■ What needs to be done
Using the word "Would" as the filter, copy each matching line from the records.

■ Data items
┌────────
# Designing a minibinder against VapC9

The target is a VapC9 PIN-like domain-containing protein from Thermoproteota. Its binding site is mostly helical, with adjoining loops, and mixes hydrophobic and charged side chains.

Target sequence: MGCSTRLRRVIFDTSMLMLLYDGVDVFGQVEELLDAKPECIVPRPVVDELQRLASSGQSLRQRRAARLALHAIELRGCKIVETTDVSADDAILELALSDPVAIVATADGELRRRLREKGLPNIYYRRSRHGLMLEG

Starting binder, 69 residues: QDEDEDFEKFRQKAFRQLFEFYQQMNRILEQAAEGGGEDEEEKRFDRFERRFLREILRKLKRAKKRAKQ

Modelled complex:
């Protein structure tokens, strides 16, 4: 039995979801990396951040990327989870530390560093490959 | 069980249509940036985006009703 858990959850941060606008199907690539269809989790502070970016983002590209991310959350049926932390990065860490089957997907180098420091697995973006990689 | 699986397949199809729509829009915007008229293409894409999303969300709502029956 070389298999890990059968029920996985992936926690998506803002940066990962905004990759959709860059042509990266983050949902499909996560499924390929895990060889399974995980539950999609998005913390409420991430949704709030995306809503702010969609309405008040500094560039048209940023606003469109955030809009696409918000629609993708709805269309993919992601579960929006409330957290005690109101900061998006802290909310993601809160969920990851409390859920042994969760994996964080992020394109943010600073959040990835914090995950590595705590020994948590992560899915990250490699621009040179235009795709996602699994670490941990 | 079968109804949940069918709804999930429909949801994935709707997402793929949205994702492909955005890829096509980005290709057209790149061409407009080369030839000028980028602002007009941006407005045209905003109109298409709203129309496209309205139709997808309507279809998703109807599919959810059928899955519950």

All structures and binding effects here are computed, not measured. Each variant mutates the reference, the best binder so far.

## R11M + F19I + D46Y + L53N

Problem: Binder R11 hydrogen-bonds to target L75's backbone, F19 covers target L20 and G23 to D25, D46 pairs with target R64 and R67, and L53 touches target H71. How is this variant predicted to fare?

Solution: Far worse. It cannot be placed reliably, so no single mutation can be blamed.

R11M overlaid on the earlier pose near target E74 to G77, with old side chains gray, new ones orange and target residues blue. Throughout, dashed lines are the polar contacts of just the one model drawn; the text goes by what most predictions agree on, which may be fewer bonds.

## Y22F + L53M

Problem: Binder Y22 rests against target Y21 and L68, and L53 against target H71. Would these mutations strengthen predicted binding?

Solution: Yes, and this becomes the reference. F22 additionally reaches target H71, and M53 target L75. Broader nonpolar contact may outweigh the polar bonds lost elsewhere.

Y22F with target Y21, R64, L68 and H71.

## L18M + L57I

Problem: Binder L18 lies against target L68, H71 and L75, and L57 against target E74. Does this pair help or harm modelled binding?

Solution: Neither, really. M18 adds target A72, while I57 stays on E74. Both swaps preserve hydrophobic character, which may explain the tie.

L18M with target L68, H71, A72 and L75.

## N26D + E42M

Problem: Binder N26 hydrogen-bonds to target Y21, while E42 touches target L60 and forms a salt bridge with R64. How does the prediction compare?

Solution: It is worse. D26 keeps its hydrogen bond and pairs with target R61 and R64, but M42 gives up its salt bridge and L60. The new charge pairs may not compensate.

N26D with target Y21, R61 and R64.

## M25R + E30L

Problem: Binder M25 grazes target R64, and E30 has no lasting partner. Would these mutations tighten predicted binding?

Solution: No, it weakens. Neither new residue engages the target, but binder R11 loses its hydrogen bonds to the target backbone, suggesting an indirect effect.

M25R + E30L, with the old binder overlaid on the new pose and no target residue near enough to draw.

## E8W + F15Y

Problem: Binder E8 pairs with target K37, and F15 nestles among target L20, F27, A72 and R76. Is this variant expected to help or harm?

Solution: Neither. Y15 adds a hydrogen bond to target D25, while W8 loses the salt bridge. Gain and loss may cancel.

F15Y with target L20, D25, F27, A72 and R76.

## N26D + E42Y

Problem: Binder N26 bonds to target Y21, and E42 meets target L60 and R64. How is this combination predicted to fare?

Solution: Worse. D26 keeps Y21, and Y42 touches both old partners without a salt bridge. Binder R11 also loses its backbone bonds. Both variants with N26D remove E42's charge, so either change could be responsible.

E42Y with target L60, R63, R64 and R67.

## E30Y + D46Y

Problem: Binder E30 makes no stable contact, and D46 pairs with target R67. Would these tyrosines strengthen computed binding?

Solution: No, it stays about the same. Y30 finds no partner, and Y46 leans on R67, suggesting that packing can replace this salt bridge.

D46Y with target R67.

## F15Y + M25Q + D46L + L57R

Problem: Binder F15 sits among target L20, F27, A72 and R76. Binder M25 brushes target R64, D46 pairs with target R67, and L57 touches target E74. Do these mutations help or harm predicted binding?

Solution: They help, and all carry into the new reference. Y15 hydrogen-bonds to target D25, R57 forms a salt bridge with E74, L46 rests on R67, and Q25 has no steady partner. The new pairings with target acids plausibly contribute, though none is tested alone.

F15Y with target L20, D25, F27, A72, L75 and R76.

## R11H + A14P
└────────
■ Problem solution
Problem: Binder Y22 rests against target Y21 and L68, and L53 against target H71. Would these mutations strengthen predicted binding?
Problem: Binder M25 grazes target R64, and E30 has no lasting partner. Would these mutations tighten predicted binding?
Problem: Binder E30 makes no stable contact, and D46 pairs with target R67. Would these tyrosines strengthen computed binding?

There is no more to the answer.